Story of a Martian evening at the Toulouse space center where the SuperCam laser camera is piloted
At the Toulouse space center, every other week, engineers and SuperCam pilot researchers. The laser camera is a major instrument of the American rover Perseverance for the exploration of the planet Mars.
To explore Mars, it is better to reserve your evening or even a good part of the night. Since February 2021, it has been the lot of researchers and engineers from FOCSE, the French operations center for science and exploration, based at the Toulouse space center (CNES, National Center for Space Studies). In conjunction with JPL, the NASA (American space agency) laboratory dedicated to robotic missions and based in Pasadena (California), they order SuperCam every other week. A major instrument of the Perseverance rover, the laser camera is participating in the Mars2020 mission to search for traces of life.
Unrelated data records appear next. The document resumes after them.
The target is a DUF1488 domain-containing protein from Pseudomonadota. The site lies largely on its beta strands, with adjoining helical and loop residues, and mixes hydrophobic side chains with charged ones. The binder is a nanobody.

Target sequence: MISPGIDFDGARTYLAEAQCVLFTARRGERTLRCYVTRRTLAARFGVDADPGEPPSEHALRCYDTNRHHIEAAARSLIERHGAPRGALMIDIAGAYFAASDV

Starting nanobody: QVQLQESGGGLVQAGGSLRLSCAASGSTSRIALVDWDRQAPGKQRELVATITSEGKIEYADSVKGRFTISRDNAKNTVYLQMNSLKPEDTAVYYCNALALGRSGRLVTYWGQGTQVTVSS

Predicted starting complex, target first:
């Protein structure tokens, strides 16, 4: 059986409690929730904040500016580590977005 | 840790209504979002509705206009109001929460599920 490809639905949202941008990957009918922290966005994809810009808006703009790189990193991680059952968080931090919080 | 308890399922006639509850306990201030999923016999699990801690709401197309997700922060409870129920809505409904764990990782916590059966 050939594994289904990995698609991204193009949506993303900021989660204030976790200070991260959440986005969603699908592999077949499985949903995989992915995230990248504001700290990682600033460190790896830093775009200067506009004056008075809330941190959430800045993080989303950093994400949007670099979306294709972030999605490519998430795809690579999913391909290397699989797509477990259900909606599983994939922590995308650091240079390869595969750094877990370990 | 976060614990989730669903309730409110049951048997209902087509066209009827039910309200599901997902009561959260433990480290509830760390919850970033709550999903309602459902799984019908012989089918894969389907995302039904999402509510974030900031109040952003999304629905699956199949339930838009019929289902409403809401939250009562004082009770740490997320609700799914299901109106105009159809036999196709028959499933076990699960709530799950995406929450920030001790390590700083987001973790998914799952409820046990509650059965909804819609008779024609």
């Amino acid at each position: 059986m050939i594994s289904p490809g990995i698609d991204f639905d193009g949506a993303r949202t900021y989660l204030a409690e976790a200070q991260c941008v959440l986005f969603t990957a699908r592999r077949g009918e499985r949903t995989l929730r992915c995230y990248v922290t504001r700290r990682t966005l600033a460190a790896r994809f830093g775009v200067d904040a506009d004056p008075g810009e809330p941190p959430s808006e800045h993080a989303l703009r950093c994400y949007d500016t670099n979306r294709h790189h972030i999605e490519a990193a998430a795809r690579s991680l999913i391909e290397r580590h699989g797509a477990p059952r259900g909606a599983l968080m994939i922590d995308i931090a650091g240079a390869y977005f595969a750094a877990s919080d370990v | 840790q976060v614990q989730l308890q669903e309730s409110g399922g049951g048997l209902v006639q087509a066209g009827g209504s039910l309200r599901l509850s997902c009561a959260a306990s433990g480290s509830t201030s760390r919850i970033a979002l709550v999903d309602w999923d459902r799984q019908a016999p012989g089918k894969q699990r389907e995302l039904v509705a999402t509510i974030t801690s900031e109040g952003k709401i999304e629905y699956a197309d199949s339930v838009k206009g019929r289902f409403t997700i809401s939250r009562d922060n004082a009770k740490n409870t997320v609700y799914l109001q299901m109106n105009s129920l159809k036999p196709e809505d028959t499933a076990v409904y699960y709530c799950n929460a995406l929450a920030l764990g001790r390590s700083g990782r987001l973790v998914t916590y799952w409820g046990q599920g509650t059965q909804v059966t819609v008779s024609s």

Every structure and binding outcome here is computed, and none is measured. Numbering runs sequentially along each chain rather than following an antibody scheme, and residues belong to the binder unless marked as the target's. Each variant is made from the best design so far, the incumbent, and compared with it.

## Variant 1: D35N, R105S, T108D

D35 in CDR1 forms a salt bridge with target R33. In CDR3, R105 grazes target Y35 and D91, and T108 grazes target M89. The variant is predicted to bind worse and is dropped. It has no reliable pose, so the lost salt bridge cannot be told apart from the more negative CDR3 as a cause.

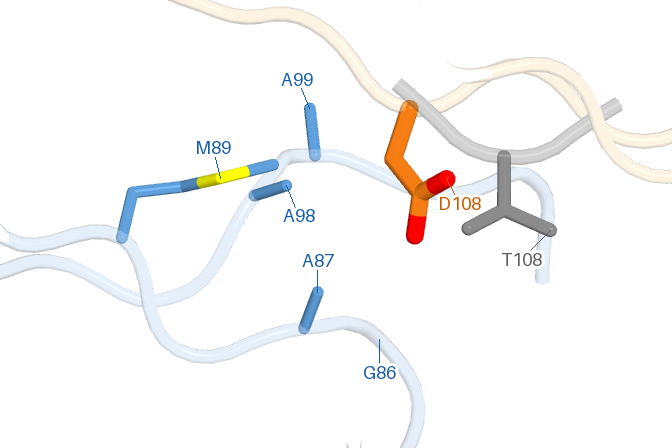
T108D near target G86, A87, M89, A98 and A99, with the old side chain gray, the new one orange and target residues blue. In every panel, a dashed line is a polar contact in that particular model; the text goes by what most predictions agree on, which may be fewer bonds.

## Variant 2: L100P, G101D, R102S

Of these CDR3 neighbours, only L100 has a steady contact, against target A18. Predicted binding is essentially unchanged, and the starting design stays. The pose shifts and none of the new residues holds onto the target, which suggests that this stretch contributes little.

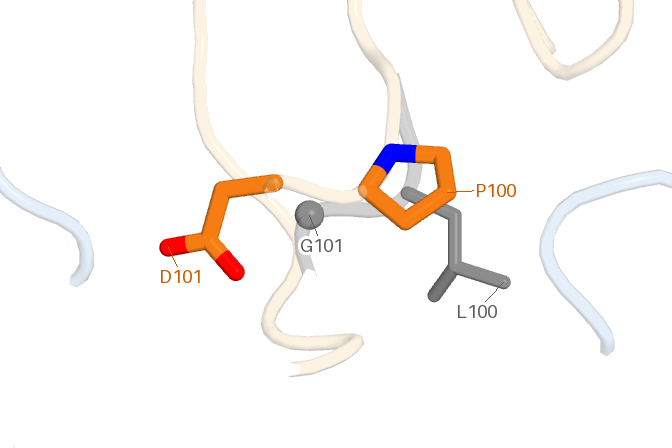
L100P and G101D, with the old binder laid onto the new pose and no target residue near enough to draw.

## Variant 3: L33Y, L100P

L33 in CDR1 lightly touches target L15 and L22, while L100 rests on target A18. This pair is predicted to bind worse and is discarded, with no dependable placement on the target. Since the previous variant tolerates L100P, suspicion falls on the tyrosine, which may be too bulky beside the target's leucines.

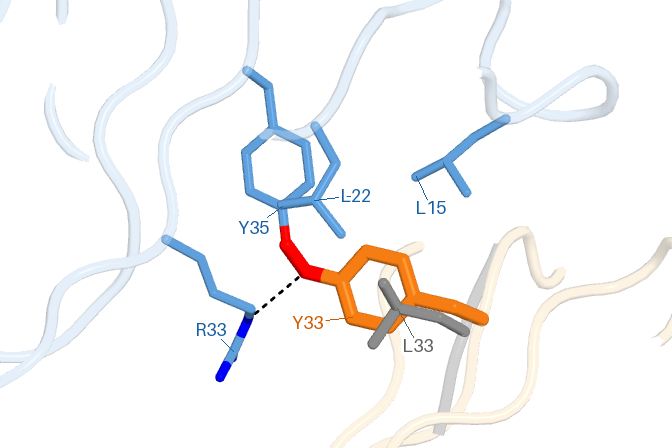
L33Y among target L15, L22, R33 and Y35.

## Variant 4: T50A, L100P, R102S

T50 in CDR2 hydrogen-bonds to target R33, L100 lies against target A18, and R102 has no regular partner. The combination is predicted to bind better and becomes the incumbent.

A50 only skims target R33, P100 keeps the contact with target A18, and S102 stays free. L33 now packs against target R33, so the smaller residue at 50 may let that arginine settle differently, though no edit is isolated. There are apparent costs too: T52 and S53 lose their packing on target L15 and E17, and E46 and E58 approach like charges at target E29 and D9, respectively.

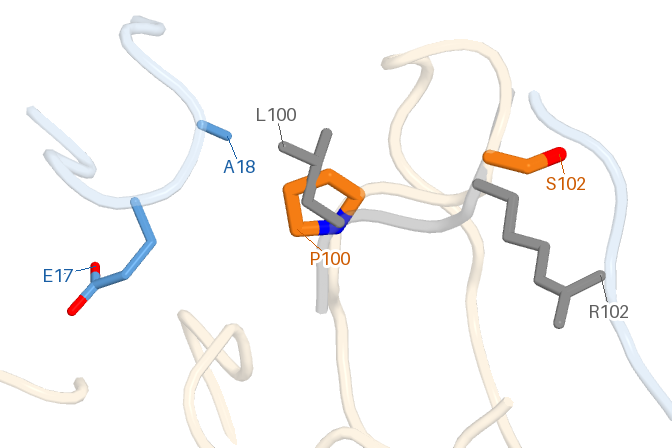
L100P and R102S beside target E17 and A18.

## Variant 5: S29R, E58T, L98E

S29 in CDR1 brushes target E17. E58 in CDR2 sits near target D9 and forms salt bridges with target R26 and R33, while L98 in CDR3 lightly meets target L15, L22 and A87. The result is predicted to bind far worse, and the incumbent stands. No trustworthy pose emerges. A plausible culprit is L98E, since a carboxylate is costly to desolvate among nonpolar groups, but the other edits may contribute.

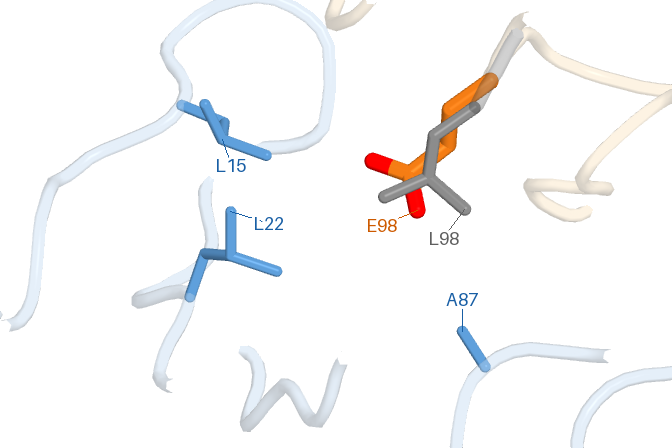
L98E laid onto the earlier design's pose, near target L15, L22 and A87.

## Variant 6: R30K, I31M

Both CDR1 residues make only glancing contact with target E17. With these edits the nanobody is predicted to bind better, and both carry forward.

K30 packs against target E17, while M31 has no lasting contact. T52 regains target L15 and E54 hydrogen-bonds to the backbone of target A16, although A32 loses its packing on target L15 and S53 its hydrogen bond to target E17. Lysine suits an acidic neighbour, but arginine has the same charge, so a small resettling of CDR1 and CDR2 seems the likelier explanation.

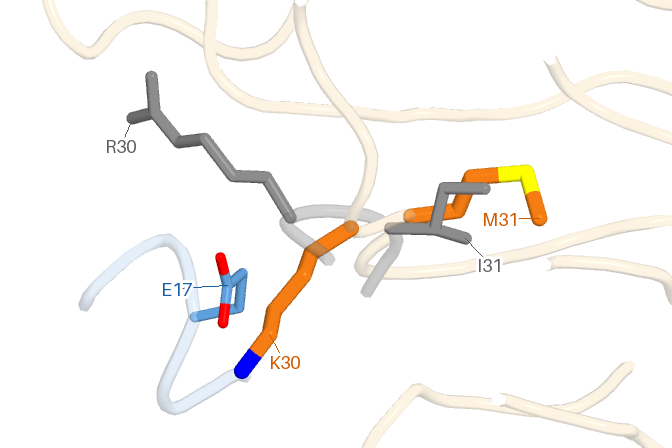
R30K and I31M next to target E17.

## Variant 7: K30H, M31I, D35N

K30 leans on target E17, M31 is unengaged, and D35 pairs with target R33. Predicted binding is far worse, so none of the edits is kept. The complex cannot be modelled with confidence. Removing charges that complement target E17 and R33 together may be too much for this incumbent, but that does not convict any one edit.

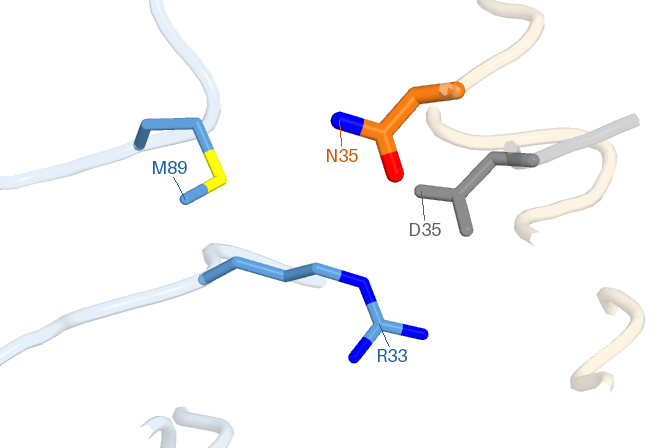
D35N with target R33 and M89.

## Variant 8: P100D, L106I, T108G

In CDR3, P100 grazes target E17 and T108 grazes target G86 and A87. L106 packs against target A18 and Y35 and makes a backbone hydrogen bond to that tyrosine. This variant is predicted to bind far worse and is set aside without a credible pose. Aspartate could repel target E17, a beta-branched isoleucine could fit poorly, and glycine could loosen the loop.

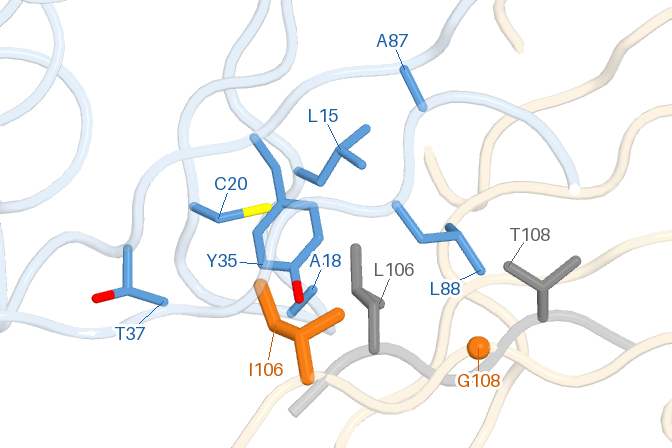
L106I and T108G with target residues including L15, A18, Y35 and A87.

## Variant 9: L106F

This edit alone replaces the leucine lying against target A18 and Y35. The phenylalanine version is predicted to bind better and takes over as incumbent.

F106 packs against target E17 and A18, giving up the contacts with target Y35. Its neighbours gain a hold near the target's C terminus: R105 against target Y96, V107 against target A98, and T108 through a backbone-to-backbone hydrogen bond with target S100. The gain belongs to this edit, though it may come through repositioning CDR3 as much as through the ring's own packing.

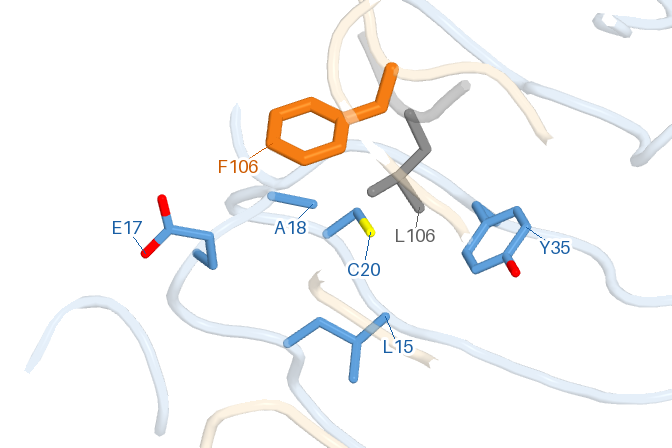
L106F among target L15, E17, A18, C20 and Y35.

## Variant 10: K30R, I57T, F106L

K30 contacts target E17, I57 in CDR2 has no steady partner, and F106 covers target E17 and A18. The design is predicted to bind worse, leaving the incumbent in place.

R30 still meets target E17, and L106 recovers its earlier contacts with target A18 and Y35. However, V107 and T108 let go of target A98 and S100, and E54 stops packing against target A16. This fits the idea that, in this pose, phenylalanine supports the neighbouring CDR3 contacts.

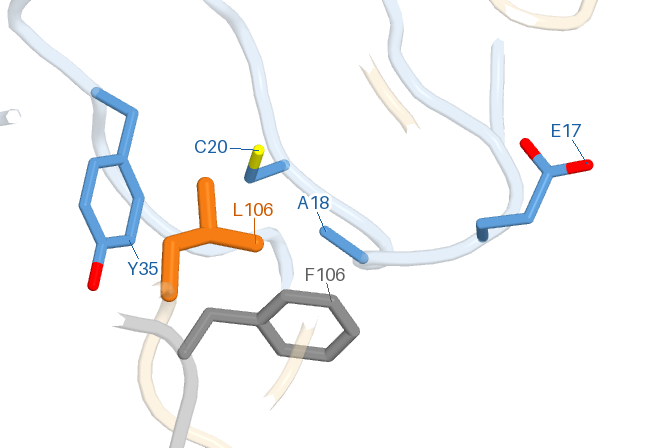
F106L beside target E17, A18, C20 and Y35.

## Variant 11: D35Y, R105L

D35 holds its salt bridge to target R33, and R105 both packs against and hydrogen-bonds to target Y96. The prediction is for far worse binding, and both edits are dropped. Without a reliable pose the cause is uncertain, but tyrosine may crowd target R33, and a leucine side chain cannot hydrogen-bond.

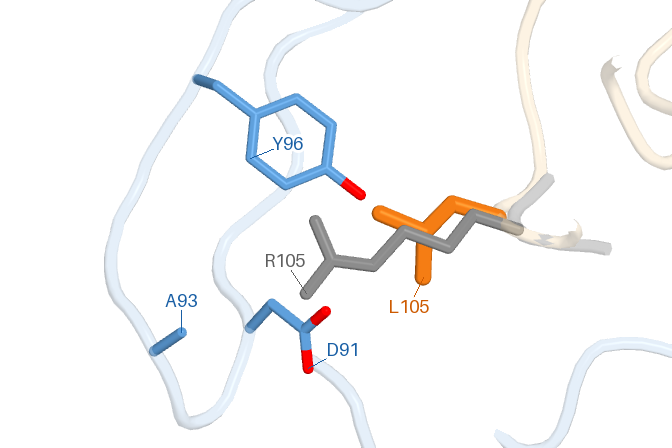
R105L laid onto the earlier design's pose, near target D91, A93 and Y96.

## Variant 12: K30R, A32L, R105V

For several hours, the team goes to receive the instrument’s health data, those of the operations that start the day before and prepare the orders for the following shots. All this while having to take into account the hours of passage of the satellites that transmit the data, the energy available for the rover, its position in relation to the Sun, its possible movement and other movements of the instruments. No question of programming a laser shot while the rover deploys its robotic arm or ignoring the dust generated by the Raman laser if a photo needs to be taken.
French names for targets
On November 23, operations started a little before 4 p.m. in Toulouse, early in the morning in California and in the middle of the night on Mars. They will last until 2 a.m. More than forty stakeholders are brought together by teleconference and will take turns to produce an operations plan by establishing the orders of priority. In recent weeks, the array of Martian targets has taken on French accents. Pont du Loup, Melle, Chasteuil: after names taken from the Navajo language, NASA draws its inspiration from France, from places, rivers, sites of which no one can claim ownership
Tonight, on the program “Sol” 272 and 273 (a day on Mars lasts on average 24 hours and 39 minutes) and Clément Royer, tactical scientific manager, will not spare his teammates. He selected 7 laser firing targets for SuperCam, a record. Antoine Charpentier, the engineer in charge of the technical application, supported by the experienced operator Laurent Peret – present since 2012 with operations on Curiosity -, will have to check what is possible. They are eight to take turns in this position, four women and four men.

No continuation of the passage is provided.